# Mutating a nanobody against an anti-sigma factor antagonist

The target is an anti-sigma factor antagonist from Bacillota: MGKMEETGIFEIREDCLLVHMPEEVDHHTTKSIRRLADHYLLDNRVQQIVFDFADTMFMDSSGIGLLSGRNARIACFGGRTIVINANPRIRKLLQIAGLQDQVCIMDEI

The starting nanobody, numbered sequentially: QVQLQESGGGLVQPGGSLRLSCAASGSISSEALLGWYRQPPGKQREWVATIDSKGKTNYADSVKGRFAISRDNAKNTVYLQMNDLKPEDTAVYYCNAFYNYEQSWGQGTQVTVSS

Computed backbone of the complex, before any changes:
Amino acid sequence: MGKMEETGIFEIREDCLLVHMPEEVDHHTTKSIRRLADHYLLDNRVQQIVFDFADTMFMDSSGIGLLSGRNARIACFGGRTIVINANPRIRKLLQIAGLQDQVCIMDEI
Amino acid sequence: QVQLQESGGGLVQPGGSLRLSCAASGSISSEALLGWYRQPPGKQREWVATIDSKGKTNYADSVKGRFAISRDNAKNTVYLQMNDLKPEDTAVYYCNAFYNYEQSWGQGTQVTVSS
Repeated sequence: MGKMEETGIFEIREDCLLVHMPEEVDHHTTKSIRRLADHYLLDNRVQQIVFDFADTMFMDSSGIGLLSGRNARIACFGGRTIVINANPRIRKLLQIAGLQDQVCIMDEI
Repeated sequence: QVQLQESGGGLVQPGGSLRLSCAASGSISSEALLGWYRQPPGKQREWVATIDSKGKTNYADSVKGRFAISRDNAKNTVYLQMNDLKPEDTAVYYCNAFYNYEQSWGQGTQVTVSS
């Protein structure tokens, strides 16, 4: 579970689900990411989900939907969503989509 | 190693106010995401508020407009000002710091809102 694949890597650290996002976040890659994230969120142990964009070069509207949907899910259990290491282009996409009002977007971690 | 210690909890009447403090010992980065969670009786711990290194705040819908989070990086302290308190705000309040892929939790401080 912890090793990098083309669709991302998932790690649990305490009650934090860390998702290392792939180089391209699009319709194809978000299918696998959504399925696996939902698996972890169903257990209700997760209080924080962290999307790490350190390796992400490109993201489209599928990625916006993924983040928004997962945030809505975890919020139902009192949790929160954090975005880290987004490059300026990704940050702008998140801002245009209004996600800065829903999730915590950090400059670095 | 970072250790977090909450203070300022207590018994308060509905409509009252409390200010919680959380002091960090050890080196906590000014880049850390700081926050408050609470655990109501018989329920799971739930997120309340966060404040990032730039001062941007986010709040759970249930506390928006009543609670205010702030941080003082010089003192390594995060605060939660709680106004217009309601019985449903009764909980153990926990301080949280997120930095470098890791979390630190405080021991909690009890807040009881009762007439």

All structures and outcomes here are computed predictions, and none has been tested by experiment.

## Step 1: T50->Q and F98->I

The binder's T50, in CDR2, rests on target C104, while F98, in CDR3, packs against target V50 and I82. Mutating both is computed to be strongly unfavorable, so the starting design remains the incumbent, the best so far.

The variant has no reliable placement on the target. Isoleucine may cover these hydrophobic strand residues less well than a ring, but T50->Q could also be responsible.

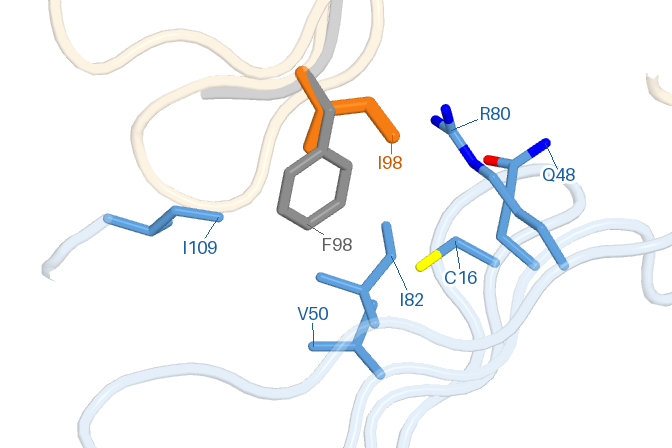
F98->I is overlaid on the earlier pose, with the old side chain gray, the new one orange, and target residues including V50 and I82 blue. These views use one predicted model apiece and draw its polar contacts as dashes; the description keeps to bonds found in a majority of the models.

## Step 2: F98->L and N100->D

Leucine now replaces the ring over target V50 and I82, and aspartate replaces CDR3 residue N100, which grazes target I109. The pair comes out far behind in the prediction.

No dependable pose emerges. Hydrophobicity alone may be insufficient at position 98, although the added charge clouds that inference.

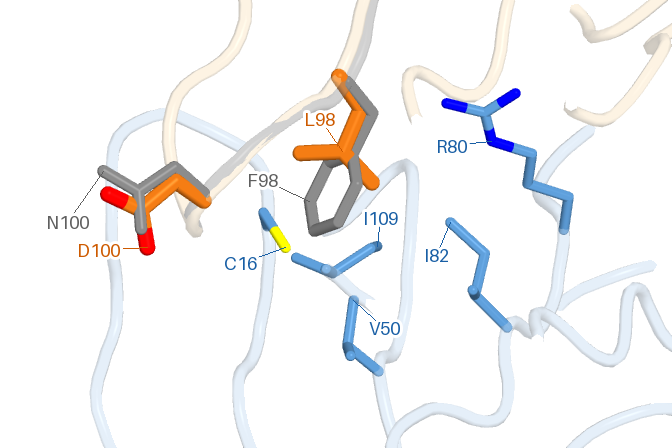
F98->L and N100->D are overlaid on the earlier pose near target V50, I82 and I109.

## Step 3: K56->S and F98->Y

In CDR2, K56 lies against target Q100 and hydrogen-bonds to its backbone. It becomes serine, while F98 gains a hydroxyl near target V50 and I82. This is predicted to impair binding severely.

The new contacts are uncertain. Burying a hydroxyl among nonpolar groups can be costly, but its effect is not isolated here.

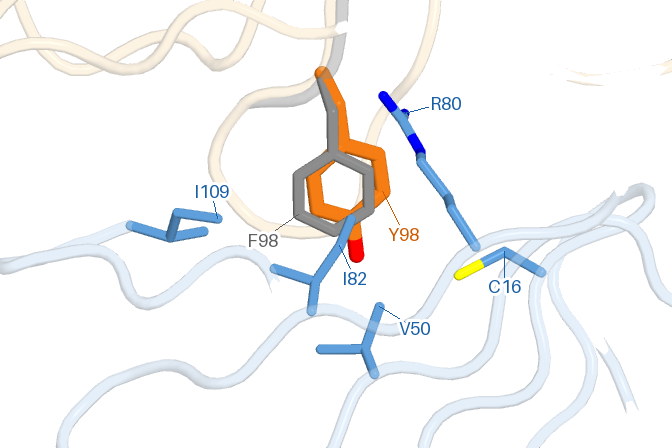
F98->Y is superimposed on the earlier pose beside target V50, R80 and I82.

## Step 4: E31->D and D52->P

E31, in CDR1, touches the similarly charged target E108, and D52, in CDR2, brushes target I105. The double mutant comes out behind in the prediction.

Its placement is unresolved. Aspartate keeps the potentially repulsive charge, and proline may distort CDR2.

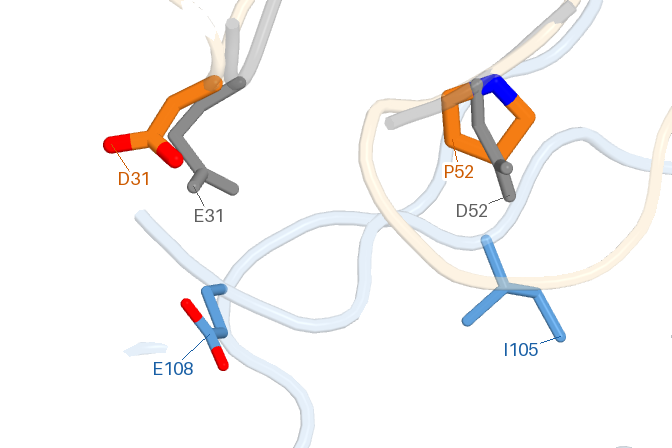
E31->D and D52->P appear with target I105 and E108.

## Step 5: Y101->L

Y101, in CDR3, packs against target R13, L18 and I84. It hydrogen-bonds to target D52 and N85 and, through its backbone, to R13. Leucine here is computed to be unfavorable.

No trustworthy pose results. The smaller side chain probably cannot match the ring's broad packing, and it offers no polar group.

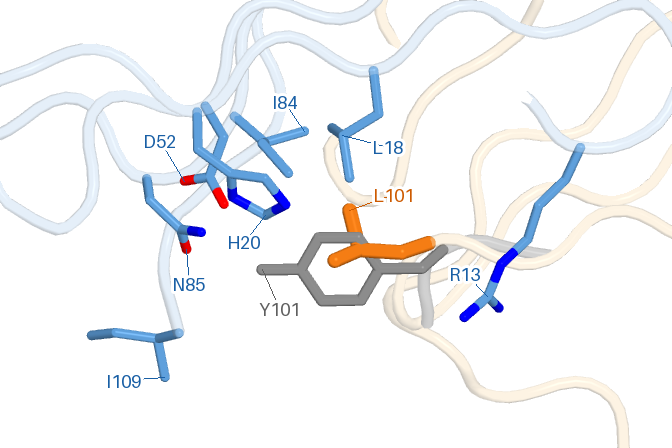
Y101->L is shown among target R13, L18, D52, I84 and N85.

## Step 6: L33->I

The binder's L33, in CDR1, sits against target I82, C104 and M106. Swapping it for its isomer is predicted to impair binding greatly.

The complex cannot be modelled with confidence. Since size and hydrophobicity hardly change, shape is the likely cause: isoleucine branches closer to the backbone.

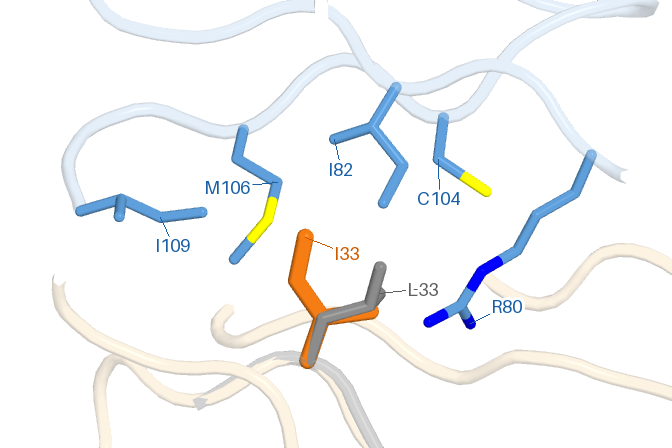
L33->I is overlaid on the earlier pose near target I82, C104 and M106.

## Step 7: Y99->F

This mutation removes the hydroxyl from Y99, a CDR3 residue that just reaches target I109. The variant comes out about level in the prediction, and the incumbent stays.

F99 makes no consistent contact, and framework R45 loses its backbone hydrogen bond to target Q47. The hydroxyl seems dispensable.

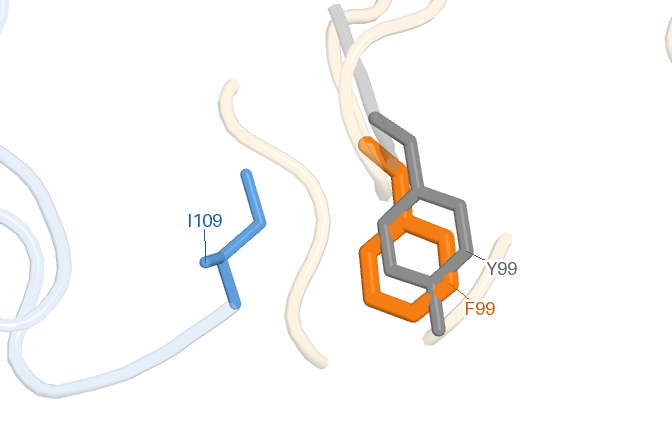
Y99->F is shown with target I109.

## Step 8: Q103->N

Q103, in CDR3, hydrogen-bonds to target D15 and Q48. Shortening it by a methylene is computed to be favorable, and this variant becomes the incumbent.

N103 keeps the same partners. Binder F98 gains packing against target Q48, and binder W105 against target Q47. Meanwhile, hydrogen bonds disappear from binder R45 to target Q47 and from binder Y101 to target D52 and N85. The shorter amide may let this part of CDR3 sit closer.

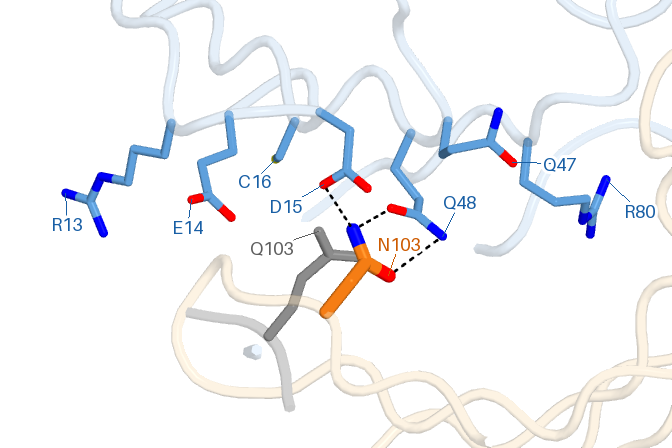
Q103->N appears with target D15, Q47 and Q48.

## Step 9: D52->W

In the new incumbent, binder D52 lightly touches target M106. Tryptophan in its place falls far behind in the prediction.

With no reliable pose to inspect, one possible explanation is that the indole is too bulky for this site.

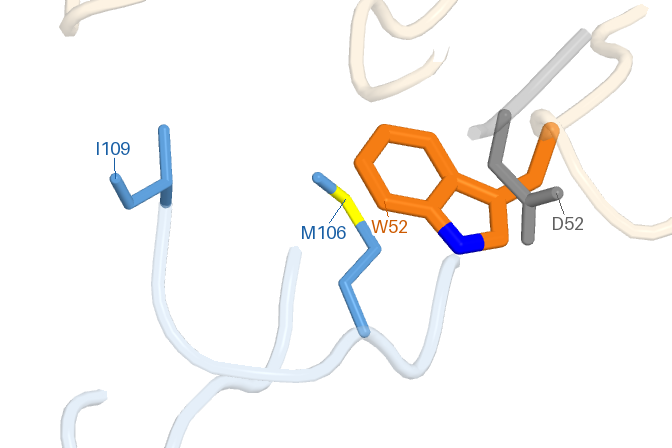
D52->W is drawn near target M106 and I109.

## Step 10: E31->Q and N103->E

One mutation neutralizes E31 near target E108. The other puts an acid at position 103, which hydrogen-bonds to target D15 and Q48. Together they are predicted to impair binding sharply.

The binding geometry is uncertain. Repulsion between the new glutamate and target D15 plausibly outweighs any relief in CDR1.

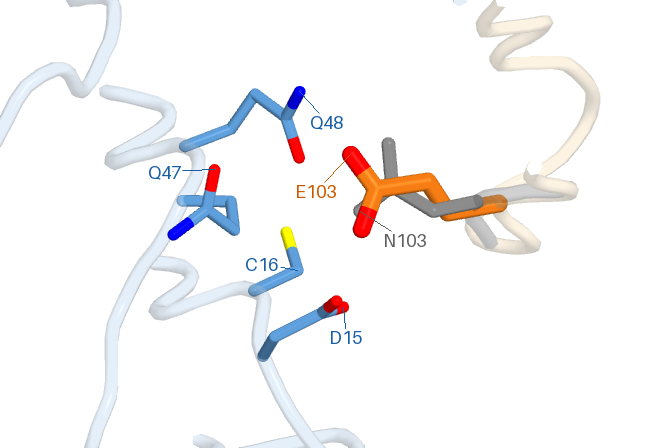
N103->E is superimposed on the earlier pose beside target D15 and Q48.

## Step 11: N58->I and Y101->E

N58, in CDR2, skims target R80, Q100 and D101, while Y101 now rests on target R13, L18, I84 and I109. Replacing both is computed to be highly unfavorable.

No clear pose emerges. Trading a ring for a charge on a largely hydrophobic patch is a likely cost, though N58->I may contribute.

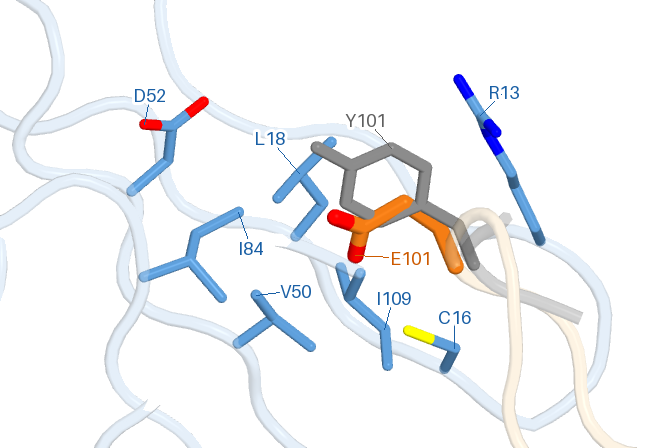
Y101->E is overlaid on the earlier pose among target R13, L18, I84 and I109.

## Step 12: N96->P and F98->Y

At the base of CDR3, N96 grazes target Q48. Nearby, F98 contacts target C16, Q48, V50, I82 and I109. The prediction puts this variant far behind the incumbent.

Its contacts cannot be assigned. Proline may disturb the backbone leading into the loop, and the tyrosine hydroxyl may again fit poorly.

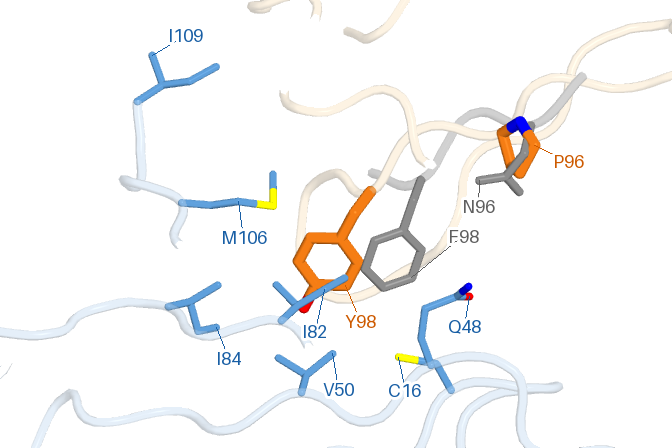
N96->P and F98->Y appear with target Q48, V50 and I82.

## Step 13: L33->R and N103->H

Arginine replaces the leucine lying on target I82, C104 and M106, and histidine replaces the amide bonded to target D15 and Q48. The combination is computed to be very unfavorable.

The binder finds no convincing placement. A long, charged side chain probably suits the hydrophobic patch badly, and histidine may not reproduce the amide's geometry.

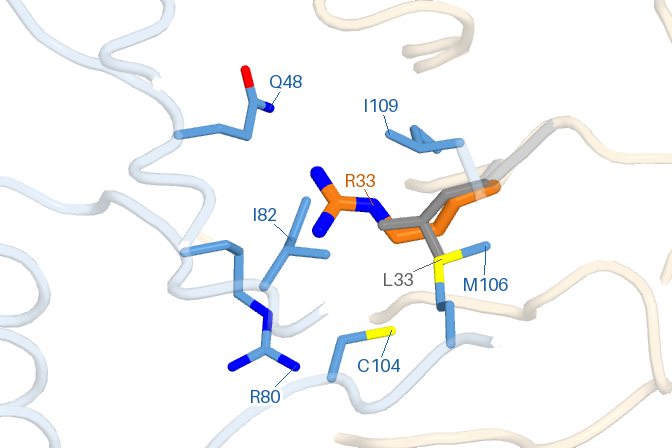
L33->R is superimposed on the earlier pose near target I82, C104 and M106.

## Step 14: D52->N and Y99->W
■ ■ ■
_What to produce_. Above are some records. Reproduce the lines from the one with "The complex cannot" down to the one with "In the new incumbent, binder", keeping both, and leave every picture out.

_Completed task_.
The complex cannot be modelled with confidence. Since size and hydrophobicity hardly change, shape is the likely cause: isoleucine branches closer to the backbone.

L33->I is overlaid on the earlier pose near target I82, C104 and M106.

## Step 7: Y99->F

This mutation removes the hydroxyl from Y99, a CDR3 residue that just reaches target I109. The variant comes out about level in the prediction, and the incumbent stays.

F99 makes no consistent contact, and framework R45 loses its backbone hydrogen bond to target Q47. The hydroxyl seems dispensable.

Y99->F is shown with target I109.

## Step 8: Q103->N

Q103, in CDR3, hydrogen-bonds to target D15 and Q48. Shortening it by a methylene is computed to be favorable, and this variant becomes the incumbent.

N103 keeps the same partners. Binder F98 gains packing against target Q48, and binder W105 against target Q47. Meanwhile, hydrogen bonds disappear from binder R45 to target Q47 and from binder Y101 to target D52 and N85. The shorter amide may let this part of CDR3 sit closer.

Q103->N appears with target D15, Q47 and Q48.

## Step 9: D52->W

In the new incumbent, binder D52 lightly touches target M106. Tryptophan in its place falls far behind in the prediction.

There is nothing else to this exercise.